Prospective 6 weeks follow-up post-cholecystectomy: the predictive value of pre-operative symptoms.
J Gastrointest Surg. 2009 Feb;13(2):304-11. Epub 2008 Oct 16. PMID: 18923876
CoRPS-Center of Research on Psychology in Somatic diseases, Department of Medical Psychology, Tilburg University, PO Box 90153, 5000 LE Tilburg, The Netherlands.
OBJECTIVE: Many patients with symptomatic cholelithiasis report persisting symptoms after elective cholecystectomy. The current prospective follow-up study aims at the identification and valuation of risk factors for negative symptomatic outcome at 6 weeks.
METHODS: Consecutive patients (n = 183), age 18-65 years, indicated for elective cholecystectomy due to symptomatic cholelithiasis, completed a self-report questionnaire. At 6 weeks post-operatively, the same self-report questionnaires were completed (n = 129). Predictors of the persistence and emergence of biliary and dyspeptic symptoms at 6 weeks post-cholecystectomy were investigated using univariate and multivariate logistic regression.
RESULTS: At 6 weeks post-operatively, the report of post-operative biliary symptoms was independently predicted by pre-operative dyspeptic symptoms (OR = 6.60) and bad taste (OR = 3.55). Pre-operative flatulence was an independent predictor of the report of biliary and dyspeptic symptoms ((OR = 3.33) and (OR = 3.27), respectively) and persisting biliary symptoms (OR = 4.21). Predictors of symptomatic outcome were only identified in women, not in men.

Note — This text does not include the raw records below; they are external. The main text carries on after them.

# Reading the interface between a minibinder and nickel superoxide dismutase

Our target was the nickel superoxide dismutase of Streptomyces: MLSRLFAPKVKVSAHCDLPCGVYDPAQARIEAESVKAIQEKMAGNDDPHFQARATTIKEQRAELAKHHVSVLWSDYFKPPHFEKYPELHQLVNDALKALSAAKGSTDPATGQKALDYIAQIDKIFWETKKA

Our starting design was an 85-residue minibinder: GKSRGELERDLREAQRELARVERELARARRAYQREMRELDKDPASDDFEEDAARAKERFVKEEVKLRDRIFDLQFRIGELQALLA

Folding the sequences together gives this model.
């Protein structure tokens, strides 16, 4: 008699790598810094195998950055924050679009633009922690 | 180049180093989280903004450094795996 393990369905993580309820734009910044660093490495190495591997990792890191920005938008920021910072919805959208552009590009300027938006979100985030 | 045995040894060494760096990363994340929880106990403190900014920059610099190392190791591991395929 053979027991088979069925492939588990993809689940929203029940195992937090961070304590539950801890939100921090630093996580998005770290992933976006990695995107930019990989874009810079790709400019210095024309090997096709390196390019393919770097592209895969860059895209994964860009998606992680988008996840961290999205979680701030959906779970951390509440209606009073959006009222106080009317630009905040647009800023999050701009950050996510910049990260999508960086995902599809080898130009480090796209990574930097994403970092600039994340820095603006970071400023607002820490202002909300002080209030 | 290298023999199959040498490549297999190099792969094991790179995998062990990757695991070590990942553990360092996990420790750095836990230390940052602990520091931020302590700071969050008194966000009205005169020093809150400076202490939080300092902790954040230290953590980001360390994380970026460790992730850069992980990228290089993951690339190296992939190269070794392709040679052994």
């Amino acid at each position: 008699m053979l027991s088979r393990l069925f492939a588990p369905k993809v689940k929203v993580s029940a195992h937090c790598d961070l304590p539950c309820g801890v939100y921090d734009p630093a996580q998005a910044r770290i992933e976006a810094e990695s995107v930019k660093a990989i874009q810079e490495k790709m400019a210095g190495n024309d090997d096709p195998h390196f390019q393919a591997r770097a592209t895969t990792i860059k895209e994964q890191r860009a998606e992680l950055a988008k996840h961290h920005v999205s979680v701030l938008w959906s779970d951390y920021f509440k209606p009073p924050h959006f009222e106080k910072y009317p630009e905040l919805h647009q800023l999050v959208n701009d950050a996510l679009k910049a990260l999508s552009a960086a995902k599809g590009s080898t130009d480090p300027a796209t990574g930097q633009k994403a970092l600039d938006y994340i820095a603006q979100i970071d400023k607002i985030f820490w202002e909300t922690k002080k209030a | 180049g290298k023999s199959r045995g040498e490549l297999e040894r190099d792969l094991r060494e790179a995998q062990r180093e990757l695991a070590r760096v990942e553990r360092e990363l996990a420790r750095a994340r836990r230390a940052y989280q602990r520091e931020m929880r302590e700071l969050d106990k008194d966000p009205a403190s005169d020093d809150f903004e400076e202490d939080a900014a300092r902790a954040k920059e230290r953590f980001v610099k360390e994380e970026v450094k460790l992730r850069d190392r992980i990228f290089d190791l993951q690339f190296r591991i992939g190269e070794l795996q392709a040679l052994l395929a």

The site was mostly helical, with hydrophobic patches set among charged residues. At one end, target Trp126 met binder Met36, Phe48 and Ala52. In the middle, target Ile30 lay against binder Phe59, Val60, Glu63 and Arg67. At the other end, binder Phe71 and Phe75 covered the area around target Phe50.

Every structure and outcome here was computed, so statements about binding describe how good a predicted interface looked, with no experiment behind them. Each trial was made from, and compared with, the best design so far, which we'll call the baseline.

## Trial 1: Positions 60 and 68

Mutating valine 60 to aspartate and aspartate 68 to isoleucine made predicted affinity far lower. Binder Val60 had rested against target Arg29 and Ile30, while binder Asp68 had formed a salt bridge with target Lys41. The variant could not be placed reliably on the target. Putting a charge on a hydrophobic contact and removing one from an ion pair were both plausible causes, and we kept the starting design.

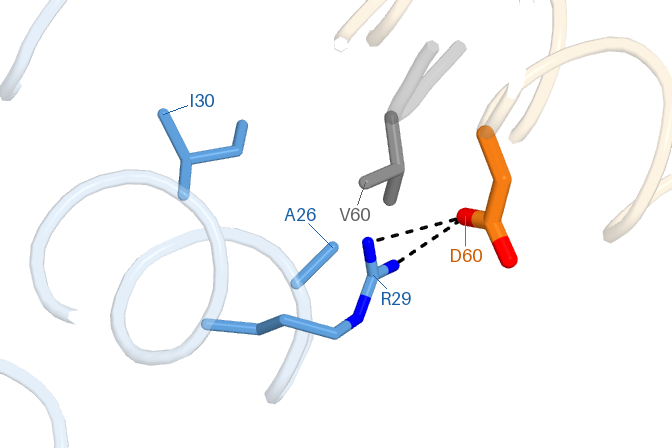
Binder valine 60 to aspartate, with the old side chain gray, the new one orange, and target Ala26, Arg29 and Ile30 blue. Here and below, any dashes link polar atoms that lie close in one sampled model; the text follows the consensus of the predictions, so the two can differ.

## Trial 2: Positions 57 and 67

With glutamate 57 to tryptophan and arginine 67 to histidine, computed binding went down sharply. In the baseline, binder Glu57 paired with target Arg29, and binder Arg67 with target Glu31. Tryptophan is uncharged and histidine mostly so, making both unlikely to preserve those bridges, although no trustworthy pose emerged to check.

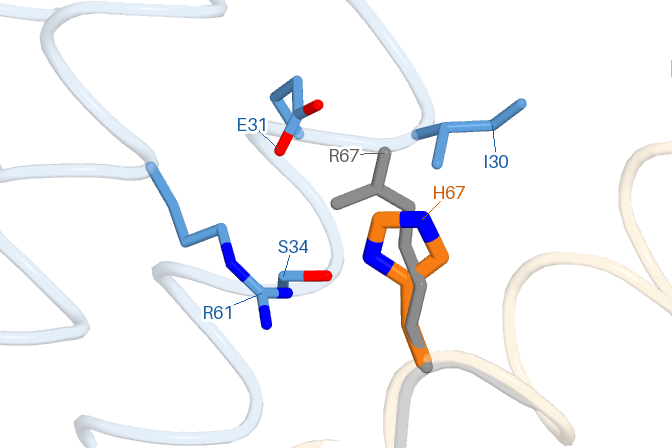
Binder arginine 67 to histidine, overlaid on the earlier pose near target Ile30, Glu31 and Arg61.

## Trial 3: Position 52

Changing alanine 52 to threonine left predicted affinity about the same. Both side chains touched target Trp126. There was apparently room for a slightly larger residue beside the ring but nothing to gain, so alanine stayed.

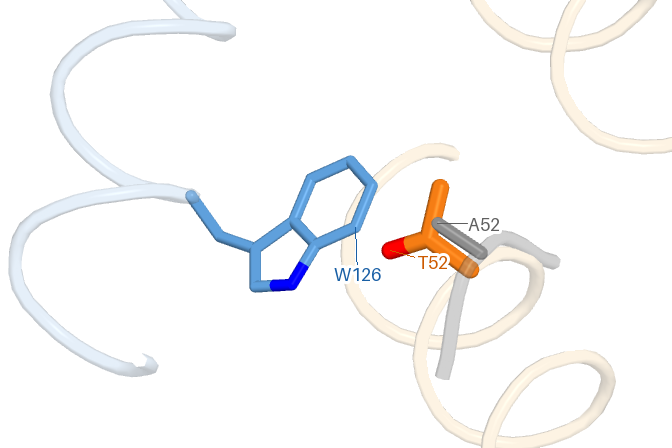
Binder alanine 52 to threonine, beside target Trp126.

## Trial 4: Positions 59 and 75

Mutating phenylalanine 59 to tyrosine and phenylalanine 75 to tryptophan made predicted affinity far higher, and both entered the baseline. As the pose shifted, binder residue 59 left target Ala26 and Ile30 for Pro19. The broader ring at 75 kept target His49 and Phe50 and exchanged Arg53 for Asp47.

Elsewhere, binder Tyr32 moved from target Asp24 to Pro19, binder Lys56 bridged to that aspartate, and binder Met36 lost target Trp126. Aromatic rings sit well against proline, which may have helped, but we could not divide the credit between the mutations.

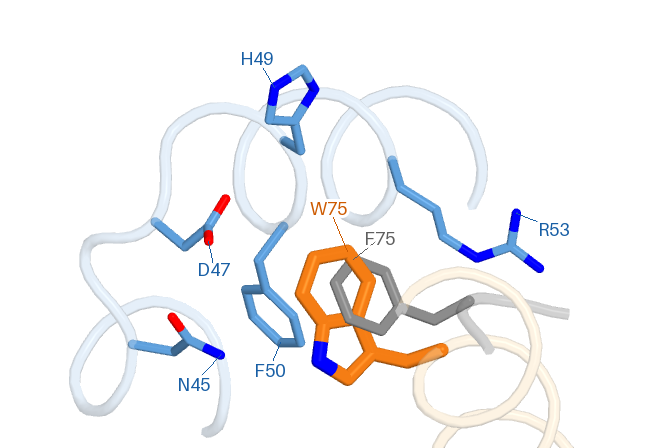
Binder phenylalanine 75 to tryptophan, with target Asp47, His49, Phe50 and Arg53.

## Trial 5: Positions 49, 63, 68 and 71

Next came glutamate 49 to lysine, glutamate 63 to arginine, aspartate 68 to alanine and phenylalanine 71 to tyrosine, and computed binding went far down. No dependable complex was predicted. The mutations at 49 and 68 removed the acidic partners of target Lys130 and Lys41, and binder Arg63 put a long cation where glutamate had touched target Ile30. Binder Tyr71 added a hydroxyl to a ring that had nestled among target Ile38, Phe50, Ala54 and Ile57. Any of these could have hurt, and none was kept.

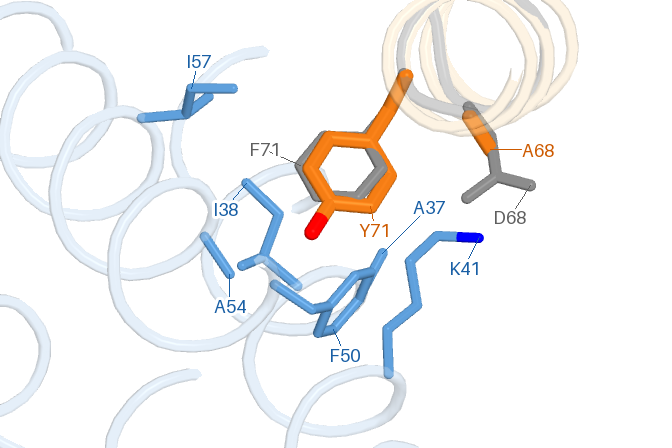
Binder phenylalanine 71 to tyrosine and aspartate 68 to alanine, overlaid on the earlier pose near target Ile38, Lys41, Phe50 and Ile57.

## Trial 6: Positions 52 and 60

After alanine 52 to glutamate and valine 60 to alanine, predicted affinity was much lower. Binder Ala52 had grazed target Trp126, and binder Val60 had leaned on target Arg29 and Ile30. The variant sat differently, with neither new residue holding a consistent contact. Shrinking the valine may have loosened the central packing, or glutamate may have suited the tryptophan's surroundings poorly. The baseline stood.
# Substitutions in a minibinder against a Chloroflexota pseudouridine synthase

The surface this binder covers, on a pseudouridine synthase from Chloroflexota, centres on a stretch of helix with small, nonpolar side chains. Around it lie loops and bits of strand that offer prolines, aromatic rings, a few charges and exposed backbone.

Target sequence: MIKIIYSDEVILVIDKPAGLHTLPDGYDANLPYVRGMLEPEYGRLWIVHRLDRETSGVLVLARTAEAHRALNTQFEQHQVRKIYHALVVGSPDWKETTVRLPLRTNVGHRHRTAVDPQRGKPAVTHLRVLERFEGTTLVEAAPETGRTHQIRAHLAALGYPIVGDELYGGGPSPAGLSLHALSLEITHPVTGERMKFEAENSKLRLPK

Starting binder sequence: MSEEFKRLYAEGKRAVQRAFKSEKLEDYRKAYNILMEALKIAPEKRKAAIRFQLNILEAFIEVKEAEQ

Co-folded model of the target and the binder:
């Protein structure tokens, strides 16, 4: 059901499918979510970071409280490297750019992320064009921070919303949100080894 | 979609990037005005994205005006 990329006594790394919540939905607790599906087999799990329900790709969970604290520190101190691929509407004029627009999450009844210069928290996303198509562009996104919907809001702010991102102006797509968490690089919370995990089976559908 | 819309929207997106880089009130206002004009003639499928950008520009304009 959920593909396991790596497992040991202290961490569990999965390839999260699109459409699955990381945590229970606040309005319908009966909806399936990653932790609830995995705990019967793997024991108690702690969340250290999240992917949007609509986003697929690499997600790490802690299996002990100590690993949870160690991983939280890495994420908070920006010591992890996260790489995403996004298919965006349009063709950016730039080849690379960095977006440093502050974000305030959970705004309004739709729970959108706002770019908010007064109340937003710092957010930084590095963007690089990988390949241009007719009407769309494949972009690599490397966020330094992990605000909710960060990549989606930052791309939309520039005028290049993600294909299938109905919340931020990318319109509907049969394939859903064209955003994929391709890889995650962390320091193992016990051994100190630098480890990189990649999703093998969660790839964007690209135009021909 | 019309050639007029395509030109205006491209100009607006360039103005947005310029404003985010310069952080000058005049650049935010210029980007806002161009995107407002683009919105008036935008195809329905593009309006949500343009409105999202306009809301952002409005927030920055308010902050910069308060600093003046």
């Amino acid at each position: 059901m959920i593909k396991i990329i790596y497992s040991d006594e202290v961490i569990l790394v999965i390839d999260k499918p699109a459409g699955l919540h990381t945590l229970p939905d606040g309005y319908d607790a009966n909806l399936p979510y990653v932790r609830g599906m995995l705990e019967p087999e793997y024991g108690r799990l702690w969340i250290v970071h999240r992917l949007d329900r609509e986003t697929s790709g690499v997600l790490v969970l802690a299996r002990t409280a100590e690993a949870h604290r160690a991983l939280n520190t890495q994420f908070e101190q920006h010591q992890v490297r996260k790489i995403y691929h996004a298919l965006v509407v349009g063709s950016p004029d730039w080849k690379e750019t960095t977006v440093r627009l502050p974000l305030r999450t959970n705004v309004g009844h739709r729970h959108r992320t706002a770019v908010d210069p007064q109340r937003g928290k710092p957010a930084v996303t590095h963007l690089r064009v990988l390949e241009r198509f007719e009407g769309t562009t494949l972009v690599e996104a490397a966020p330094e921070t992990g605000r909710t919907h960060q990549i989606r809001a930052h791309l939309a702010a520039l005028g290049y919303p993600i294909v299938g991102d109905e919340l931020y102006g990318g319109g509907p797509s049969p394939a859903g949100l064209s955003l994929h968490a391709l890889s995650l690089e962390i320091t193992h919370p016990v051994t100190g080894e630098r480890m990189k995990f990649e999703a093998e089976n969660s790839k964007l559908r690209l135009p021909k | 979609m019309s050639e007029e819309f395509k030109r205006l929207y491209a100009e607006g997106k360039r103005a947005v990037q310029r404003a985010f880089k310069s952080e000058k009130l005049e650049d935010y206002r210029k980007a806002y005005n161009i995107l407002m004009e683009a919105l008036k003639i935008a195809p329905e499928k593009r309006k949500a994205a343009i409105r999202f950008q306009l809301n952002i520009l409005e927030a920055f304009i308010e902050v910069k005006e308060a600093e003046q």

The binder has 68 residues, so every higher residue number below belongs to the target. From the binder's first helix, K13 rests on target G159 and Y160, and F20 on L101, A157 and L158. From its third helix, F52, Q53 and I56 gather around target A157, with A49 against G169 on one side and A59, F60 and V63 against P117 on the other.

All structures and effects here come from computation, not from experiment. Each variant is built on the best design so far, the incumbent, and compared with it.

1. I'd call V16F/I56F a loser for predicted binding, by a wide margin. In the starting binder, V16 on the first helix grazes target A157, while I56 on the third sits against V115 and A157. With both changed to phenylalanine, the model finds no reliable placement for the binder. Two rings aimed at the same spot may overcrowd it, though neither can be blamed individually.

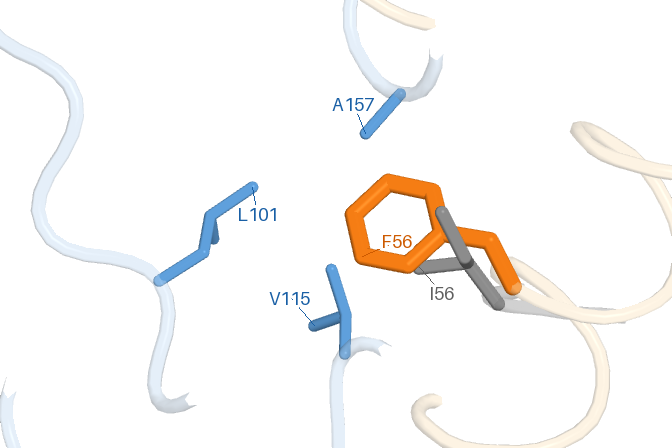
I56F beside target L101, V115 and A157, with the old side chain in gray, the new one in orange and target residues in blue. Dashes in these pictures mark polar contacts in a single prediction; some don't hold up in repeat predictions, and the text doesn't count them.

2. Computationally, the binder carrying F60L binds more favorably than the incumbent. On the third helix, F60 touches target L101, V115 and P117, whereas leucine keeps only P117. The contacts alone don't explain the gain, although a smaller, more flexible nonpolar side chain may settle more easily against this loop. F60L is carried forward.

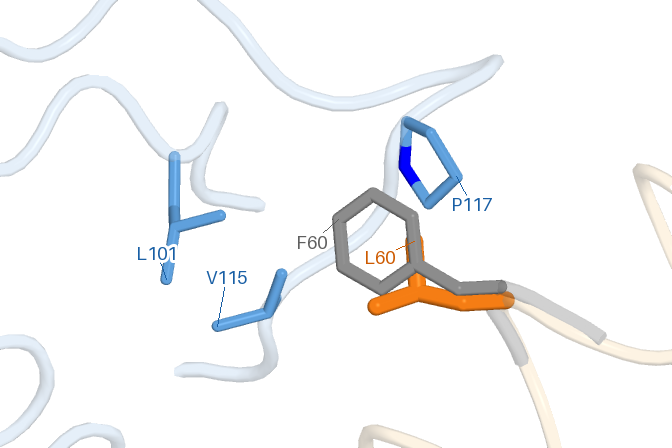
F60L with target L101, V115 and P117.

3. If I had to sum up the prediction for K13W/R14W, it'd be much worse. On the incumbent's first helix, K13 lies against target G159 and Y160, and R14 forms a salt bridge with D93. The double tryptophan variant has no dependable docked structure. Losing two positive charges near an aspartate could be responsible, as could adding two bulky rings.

CONCLUSION: Patients with pre-operative dyspeptic symptoms, notably bad taste and flatulence, have an increased risk of negative post-cholecystectomy outcomes at 6 weeks. A symptom-specific approach should lead to optimalization of the indication of cholecystectomy and information of patients. Known risk factors for long-term outcomes might be valuable in female patients only.